内容概要 1984年9月7日,叶春美到台北东区的丁医院探望赵庆云。她不禁回忆起监禁的日子来。她19岁被保密局带走,1975年大赦回家时已经是44岁的中年妇女。赵庆云的妻子宋大姊,是难友。宋大姊受刑时,是孕妇。即使被人拷问,因为一心想着婴儿,甚至能忘掉肉体的痛苦。“我把身体蜷起来呢,两手死命地护着肚子,只担心他们踢坏了我的孩子,他们踹我的头,我的腿,我的背,只要不踢我的肚子,我就不觉得痛了……”宋大姊那种坚强、使人感到不知道怎样去说的母性的温暖。
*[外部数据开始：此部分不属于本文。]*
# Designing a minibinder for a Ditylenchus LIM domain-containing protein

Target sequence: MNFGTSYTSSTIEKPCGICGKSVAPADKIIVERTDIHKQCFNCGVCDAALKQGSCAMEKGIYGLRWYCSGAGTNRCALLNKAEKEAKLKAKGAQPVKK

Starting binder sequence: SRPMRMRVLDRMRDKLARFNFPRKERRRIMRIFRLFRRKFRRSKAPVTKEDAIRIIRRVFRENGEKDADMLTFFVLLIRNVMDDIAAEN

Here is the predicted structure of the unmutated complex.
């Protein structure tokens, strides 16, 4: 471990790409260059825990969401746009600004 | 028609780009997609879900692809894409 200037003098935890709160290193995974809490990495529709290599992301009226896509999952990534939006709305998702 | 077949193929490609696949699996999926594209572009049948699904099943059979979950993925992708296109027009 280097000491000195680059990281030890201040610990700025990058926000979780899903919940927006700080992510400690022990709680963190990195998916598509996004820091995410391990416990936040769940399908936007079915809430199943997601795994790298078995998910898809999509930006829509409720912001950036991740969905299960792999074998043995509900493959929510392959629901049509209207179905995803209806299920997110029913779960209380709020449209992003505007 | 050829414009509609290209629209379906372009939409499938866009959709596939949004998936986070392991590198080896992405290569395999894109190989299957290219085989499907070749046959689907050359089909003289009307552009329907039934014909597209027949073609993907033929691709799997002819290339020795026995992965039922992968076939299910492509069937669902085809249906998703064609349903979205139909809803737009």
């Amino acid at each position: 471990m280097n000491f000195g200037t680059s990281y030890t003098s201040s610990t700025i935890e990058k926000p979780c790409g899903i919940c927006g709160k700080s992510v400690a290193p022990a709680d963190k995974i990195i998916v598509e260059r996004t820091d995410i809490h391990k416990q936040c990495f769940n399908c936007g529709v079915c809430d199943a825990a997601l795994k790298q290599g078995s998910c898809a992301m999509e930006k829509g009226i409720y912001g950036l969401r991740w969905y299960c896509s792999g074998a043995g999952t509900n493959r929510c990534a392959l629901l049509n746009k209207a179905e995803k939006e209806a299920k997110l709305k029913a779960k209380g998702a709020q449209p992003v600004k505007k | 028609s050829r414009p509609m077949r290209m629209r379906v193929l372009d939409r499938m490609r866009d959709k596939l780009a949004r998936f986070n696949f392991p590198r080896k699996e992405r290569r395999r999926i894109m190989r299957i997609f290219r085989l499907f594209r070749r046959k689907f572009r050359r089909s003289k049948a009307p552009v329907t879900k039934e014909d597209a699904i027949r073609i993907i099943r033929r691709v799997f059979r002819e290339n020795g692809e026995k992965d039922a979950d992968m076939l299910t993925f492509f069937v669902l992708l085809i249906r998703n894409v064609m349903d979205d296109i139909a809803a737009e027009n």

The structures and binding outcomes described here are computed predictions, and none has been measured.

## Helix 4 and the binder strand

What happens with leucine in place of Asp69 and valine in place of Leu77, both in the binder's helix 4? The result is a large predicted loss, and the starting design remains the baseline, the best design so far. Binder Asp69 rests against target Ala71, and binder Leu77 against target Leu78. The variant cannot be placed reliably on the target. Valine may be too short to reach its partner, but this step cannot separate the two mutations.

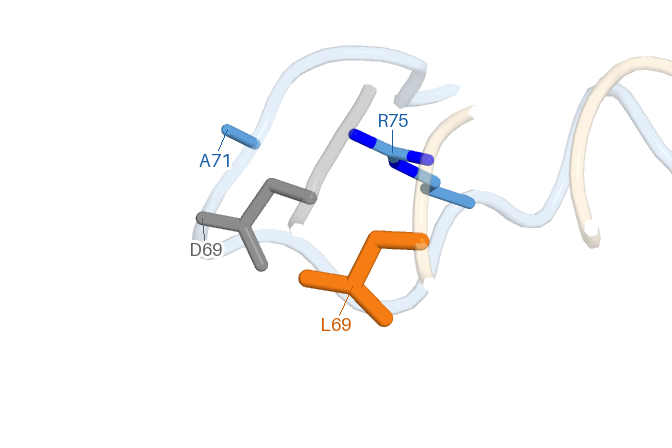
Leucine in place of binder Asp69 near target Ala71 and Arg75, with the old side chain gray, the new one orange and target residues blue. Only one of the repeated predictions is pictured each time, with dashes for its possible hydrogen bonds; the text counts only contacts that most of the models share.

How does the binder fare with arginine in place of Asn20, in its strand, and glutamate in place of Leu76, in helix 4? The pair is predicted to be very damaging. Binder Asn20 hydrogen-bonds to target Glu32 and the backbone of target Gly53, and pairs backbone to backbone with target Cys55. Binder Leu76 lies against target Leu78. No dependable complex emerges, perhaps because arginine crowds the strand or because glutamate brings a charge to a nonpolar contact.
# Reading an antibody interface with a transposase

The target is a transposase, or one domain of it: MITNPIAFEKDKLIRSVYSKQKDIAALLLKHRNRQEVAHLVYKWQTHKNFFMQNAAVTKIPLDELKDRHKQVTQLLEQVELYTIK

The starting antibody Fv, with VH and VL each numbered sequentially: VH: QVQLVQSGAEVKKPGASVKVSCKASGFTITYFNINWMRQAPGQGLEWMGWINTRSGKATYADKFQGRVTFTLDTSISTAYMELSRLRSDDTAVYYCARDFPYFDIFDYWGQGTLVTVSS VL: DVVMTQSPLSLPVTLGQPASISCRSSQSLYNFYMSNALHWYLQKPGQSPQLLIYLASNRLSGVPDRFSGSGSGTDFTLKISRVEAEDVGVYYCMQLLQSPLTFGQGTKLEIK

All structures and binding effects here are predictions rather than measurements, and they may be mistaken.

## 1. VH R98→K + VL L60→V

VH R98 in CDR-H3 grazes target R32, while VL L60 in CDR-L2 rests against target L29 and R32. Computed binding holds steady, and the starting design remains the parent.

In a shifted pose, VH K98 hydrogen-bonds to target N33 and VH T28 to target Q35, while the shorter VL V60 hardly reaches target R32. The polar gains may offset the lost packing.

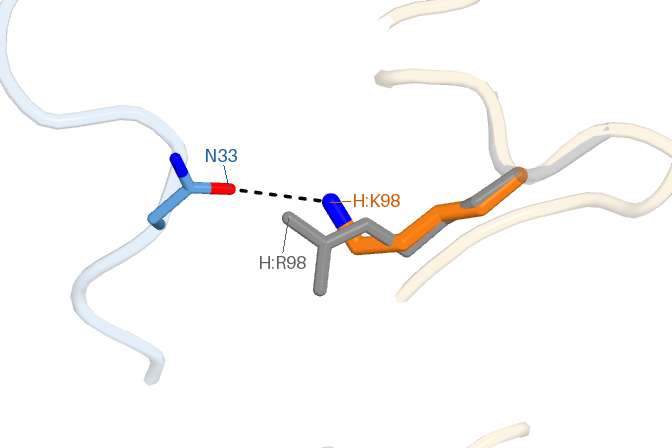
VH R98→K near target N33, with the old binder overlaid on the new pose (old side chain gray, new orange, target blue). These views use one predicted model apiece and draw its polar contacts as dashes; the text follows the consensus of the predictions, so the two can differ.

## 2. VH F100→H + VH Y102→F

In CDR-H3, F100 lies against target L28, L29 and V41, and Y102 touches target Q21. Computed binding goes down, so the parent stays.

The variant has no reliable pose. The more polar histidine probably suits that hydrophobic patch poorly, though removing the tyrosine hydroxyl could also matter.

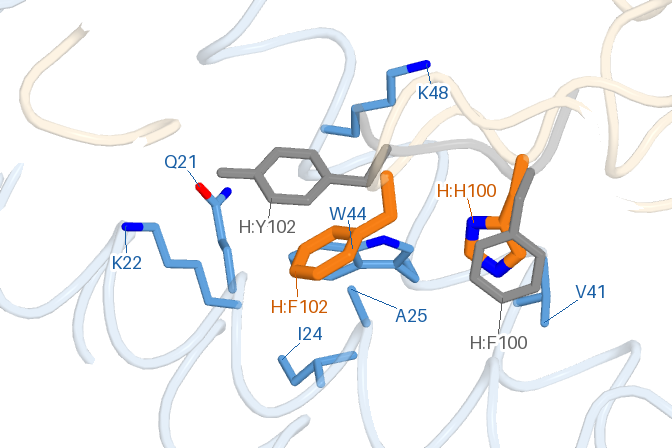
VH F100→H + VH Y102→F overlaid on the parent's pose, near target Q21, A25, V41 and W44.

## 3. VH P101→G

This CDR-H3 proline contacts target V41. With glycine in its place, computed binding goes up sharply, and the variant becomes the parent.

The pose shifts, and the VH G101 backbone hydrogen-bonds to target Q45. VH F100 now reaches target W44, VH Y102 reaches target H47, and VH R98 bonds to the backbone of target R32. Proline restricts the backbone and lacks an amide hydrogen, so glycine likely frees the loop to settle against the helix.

孩子就是赵南栋,结实如芭乐子,所以叫小芭乐,叶春美总忘不了那一刻:大声嘶喊,静静地走出押房的宋大姊,在那生命至大的沉默的一瞥里,向她托付: ——春美,小芭乐子的事,无论如何,就拜托你了……可打那以后,她再也没见过小芭乐,尽管一再向上打报告询问他的情况,但总是以她和婴儿无直系亲属关系,拒绝她提出的抚养要求。直到现在,她看到了病中的宋大姊的丈夫,却始终没见过长大了的赵南栋。9月11日。赵尔平这几天真是心力交瘁。父亲病危,自己地位的溃灭,拼死地保卫自己,这一切,使他对生命有种深刻的体察。父亲或许只在维持他那细线般的生命吧。他6岁时第一次看到弟弟赵南栋。他十分秀美,温驯得像个女孩子。少年的赵尔平,就立下一个强烈的志愿:早日自立,成家立业带着弟弟长大……弟弟一日比一日秀美。他在学校中流浪,根本无法完成学业。他吸引所有的女性,他喜欢吃,喜欢穿扮,喜欢一切使他的官能满足的事物。他善意的脸上刻画着天真,没有心机,但从那双好看的眼睛中燃烧起来的热情,却可以使所有女人都拜倒在他的脚下。有一天,赵尔平发现弟弟吸毒后,竟然与一赤裸的男子睡在一起,暴怒之下,把弟弟赶出家门,从此再没有生活在一起,赵尔平自己也步步为营,滑进了一个富裕、贪嗜、腐败的世界,成了有污点的生意人,他对自己的变化感到厌恶。父亲出狱后,特别想见南栋。赵尔平费尽气力找到弟弟。他依然美得不可思议,赵尔平感觉到心中的伦理的构造被击倒了。赵南栋卷入了贩毒及一些桃色事件中,他坐了三年牢。莫葳是他的情人。赵尔平找到她时,她对南栋还有无法扼制的爱恋,而她是真正看清南栋的人。“是个双性恋,他们是让身体带着过活的。身体要怎么样,他们就怎么样。他们毫不羞耻地表现他们的欲求。“赵尔平眼前浮现出两具好像死去了的、赤裸裸躺在床上的男体。9月12日,上午9点赵庆云睁开了眼睛,看见一室温蔼的亮光。他见到了妻子宋蓉萱。依然年轻,依然那样专注。他又见到音乐学生张锡命。他在狱中指挥萧斯塔科维奇的降C大调第三号交响曲,给人以崇高的精神享受,他见到其他的难友。40年的监狱生活,整个的一代人,为祖国而生、而死,现在到了安息的时刻。就这样,脑海中回荡着昂扬的乐章,雄浑的生命之曲时,赵庆云疲倦地离开人世。9月12日。下午6:50从台北市的一个阴暗、荒芜的角落走出来的赵南栋,突然感到焦躁不安,他赶到了医院,却只见到了业已死去的父亲,父亲备受折磨以后,死后却十分平静,他始终没有流泪,他感到眩晕,手开始发抖,脸色青苍。从口袋里取出麻醉剂,贪婪地吸着。眼睛空洞,仍不失秀气。一个小时后,叶春美来到医院,她一眼看见眼神空荡的赵南栋。“小芭乐!宋大姊,这是你的儿子!”她像母亲看见了自己的骨血一样,上前扶住了虚弱的、神志不清的赵南栋。毕竟,她找到了他。她拦下一部计程车,先安顿好赵南栋,等自己坐稳了,用力关上了车门。然后,对司机说: “石碇仔。”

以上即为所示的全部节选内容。